Im Landtag fühlte sich Strauß wie der Eisbär in der Sauna


Von seinen Amigopraktiken ließ er nicht ab. Im Landesparlament fühlte er sich wie ein Eisbär in der Sauna. Der Weltpolitiker, für den er sich hielt, musste nun über Radwanderwege und Probleme der Landwirtschaft referieren. Die Zweifel, ob er nicht doch wieder nach Bonn gehen sollte – als CSU-Chef hätte er jederzeit in die Bundesregierung wechseln können – nagten sichtbar an ihm.
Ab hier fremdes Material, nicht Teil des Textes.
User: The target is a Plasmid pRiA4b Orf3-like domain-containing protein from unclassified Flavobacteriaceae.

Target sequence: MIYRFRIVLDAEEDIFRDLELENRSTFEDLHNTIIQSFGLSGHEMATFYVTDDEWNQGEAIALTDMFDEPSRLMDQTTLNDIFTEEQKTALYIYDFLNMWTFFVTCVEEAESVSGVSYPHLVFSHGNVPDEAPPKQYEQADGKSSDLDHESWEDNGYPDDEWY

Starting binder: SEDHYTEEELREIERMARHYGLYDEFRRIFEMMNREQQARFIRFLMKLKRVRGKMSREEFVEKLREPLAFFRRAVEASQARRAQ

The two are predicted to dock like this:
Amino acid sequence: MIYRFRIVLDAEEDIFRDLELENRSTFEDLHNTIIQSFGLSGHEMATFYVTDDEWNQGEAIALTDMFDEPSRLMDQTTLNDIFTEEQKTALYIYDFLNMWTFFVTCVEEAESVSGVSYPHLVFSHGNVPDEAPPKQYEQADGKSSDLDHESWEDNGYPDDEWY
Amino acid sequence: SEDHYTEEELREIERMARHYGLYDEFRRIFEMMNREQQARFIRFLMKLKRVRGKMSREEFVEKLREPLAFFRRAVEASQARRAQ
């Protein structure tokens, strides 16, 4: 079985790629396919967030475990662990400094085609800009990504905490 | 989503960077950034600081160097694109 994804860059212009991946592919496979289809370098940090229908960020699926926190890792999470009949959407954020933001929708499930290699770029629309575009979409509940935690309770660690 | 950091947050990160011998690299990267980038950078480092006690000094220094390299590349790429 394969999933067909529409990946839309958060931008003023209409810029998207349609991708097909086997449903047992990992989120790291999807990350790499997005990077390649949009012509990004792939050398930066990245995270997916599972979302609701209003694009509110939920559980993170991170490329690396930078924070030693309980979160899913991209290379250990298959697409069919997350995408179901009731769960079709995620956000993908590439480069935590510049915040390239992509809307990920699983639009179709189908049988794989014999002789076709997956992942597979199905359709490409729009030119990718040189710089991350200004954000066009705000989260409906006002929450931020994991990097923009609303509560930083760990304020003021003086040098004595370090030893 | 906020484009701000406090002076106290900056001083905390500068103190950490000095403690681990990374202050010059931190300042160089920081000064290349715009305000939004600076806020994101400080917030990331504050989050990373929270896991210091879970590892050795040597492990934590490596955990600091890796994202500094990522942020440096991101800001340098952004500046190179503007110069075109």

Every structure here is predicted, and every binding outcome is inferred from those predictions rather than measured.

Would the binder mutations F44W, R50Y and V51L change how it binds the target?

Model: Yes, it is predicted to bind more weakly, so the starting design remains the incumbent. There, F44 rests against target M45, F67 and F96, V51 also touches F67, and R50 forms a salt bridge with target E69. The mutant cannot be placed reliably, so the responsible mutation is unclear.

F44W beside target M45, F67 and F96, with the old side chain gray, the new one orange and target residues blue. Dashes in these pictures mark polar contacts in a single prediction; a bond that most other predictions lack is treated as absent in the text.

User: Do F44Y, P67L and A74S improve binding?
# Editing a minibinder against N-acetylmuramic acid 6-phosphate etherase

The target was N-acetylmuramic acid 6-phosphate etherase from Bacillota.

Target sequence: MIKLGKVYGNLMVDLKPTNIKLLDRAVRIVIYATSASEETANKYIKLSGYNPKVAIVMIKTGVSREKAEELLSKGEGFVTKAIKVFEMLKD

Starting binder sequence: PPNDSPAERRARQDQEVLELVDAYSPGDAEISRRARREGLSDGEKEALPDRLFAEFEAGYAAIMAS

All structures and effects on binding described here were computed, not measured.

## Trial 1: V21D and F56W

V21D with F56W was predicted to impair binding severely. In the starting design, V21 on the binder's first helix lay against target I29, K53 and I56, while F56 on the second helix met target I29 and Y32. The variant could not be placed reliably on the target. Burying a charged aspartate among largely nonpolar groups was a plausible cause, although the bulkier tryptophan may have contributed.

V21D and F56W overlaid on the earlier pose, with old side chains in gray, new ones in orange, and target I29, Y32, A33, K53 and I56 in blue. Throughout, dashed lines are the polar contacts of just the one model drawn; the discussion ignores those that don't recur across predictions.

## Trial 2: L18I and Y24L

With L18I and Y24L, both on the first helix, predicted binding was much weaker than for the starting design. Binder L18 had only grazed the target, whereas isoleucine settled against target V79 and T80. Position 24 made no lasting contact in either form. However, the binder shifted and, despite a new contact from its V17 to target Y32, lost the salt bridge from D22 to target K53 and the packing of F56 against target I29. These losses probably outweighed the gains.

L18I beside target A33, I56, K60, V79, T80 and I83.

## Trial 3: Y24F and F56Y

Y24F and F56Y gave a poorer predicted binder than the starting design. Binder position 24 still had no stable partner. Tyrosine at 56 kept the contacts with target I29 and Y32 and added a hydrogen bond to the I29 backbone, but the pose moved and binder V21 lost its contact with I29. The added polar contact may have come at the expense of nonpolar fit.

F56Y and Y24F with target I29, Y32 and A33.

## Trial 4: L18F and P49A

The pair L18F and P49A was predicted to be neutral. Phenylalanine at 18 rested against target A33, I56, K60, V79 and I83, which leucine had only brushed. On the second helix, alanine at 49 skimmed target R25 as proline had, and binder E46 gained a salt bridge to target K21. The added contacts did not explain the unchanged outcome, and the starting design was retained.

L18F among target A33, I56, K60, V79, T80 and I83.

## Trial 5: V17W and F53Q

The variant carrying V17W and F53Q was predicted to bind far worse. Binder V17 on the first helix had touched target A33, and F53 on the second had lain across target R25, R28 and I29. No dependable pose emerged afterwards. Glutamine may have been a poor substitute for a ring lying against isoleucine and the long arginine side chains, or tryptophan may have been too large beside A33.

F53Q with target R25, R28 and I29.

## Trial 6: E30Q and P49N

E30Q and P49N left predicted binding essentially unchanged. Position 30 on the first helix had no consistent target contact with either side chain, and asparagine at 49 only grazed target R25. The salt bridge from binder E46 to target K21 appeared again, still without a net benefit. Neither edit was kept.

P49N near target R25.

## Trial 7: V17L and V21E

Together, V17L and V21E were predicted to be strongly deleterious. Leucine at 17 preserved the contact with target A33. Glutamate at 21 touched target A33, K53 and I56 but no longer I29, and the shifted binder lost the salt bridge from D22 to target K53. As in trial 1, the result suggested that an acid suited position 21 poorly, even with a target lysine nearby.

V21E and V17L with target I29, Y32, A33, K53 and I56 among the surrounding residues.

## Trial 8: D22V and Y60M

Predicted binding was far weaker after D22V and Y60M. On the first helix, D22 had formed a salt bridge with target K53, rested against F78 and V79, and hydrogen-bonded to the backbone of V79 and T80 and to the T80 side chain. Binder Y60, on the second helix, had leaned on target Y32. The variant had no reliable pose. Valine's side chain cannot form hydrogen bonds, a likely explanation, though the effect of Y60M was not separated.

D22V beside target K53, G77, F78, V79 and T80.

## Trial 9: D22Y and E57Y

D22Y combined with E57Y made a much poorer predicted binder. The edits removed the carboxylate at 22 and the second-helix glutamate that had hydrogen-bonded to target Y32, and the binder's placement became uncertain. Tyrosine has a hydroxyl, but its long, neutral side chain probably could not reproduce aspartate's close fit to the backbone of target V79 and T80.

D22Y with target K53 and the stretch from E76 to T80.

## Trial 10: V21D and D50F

Da die bayerische Opposition, zu der das Verhältnis schnell zerrüttet war, unentwegt ätzte, konnte es vorkommen, dass Strauß einem ihrer Abgeordneten den Titel „Vollidiot des bayerischen Landtags“ verlieh. Dem Haushaltsausschuss schrieb er eine Wirksamkeit „wie die des Landwirtschaftsministeriums für das Wetter“ zu. Die CSU-Abgeordneten und Kabinettsmitglieder hatte er schon früher als „fett, faul und auf Feuerwehrfesten“ ausgemacht, er glaubte, in einem „weißblauen Puppenküchentheater“ gelandet zu sein. Glanz verbreitete Strauß nicht. Gleiches gilt auch für seine Biografen Möller und Siebenmorgen. (Michael Stiller) (Horst Möller, Franz Josef Strauß – Herrscher und Rebell, Piper, München, 832 Seiten, 39,99 Euro. Peter Siebenmorgen, Franz Josef Strauß – Ein Leben im Übermaß, 768 Seiten, Siedler, München, 29,99 Euro.)